Cross-Functional Teams ask for Cross-Functional People
[Article],  Organization Design

Cross-Functional People

We must get away from the idea people are silos. Just because people are experts, they must not do it all alone. Cross-functional teams require cross-functional people, who are able to contribute critical questions beyond their core expertise. It is the key to focus and robustness.

Subject matter experts are silos – subject matter expertise needs to be shared. If experts are leaving a project, the subject stays. By then, if you are not able to close such a gap from within your organization, expertise needs to be bought from the outside.

Experts from the outside do not know anything about the culture in your organization – but they will affect it. Others will be skeptical, how new people can become heroes in their organization, while they seem not to be valued.

There is only one profound way to come around the problem: don’t make people silos by making them subject matter experts.

Expertise and Robustness

Expertise is a subject matter for an organization. Team work needs to involve subject matter expertise, but not rely on a subject matter expert. If an expert is failing, the whole team will fail. Failure is not a matter of learning anymore; it becomes a matter of success in teams. The only measure for success is their expertise. Robustness is up to them and their solutions.

But there are experts. Experts are still a big asset for an organization – if the organizations knows how to make use of them:

The best experts can do is to multiply their expertise by sharing their knowledge and train others. For all of us, the best thing that can happen to us, is to have an expert by our side, who helps us to learn faster.

Cross-Functional Experts

Cross-functional teams with end-to-end responsibility are the fast track to success. If teams have to decide on themselves, how to deliver best results to clients, they will make considerations based on their means.

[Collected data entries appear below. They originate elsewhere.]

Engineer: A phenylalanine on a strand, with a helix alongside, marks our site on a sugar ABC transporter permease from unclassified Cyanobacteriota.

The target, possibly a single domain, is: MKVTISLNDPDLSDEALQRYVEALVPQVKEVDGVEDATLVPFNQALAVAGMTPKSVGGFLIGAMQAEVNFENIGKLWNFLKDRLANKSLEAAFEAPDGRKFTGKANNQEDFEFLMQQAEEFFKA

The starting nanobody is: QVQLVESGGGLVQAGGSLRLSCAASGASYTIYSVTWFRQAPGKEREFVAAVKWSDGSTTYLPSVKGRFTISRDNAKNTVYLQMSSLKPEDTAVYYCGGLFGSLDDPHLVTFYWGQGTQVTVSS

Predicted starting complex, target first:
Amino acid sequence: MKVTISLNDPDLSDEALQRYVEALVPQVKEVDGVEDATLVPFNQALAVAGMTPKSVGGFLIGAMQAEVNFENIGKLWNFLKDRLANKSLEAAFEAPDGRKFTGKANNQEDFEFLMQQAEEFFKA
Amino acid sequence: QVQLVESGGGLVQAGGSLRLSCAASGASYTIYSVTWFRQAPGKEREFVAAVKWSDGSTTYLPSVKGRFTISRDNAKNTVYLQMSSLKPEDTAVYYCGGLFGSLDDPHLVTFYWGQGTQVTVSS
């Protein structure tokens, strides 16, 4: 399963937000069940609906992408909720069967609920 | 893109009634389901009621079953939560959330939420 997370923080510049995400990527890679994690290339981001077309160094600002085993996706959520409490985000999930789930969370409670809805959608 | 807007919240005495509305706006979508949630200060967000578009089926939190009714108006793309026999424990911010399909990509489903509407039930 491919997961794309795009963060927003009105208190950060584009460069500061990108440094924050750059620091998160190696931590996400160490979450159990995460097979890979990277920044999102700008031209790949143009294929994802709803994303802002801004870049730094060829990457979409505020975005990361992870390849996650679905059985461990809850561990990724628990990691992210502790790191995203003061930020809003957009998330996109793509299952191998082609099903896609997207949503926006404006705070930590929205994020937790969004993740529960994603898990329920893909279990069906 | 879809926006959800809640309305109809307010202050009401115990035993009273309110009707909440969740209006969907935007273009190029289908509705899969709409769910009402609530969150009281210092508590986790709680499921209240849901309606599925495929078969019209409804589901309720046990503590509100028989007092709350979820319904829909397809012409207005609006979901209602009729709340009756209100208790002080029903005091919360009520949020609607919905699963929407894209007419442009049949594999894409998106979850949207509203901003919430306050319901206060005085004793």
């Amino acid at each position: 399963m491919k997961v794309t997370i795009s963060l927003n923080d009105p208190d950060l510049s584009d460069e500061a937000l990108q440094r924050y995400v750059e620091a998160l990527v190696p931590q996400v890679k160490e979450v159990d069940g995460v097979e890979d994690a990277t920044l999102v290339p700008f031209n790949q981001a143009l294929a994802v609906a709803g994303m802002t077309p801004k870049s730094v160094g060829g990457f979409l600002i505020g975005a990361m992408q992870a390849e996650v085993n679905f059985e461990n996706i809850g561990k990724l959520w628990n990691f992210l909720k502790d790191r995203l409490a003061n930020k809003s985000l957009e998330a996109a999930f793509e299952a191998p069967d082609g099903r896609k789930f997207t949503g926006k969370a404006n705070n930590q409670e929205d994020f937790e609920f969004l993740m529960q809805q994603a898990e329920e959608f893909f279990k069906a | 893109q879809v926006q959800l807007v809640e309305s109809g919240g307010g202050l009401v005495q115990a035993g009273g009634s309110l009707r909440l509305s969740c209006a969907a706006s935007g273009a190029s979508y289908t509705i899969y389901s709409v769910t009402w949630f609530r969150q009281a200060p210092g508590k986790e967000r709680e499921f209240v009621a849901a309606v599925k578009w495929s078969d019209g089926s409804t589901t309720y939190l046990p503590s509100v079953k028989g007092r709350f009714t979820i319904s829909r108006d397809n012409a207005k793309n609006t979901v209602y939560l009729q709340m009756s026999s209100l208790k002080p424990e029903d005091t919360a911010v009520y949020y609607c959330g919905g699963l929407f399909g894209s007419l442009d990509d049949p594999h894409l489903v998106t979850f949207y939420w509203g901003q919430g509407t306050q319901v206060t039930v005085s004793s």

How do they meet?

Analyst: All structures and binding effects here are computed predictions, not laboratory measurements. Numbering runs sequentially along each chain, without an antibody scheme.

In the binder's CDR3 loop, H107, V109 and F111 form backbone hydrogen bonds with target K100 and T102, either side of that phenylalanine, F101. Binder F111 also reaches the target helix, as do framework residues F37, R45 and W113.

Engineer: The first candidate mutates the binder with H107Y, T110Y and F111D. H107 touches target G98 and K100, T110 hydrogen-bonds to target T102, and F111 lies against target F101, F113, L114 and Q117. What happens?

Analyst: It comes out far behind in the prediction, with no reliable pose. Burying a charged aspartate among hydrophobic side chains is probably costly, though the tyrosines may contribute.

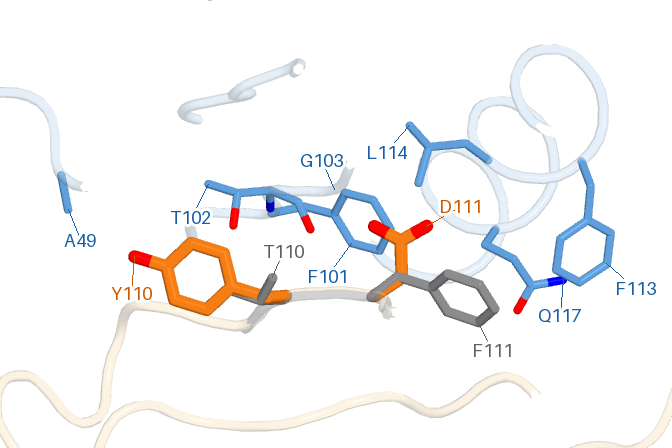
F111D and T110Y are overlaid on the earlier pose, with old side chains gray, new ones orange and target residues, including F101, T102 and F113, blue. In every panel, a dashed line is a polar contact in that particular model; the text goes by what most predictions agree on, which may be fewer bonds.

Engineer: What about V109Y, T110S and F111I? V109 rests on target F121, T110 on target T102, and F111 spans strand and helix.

Considering the multitude of concerns, which teams have to address in an end-to-end setup, it will bring them to the boundaries of their capacities.

Teams cannot grow endlessly, as there are natural limits. Teams with more than 15 members do not work collaboratively anymore; structures will be required, which would lead to sub-teams. But these teams cannot claim to be autonomous with end-to-end responsibility anymore.

Appreciation

The way out is to balance needs with expertise. We look for t-shaped people – people who are cross-functional on themselves.

Not 100% experts anymore, but 80% deliverers and 50% contributors. People who know enough to be able to take over parts of the delivery; who can learn from others and ask critical questions based on their fair knowledge about the subject.

In this setup attitude overrules expertise; the right attitude to support others instead of working on a hero status for oneself. But it needs guidance – from people who know how to enrich expertise; in the right way, at the right time, with the right tools.

This is the kind of expertise, which makes experts highly appreciated persons in an organization. They help others to keep focus.

Epilogue

As everyone is invited to learn from experts in this setup, everyone can become an expert for any kind of subject. Interests matter – and a sense for the organization. Expertise can be grown. It must not be delegated anymore. A new kind of humble heroes awakes from the former definition of subject matter experts.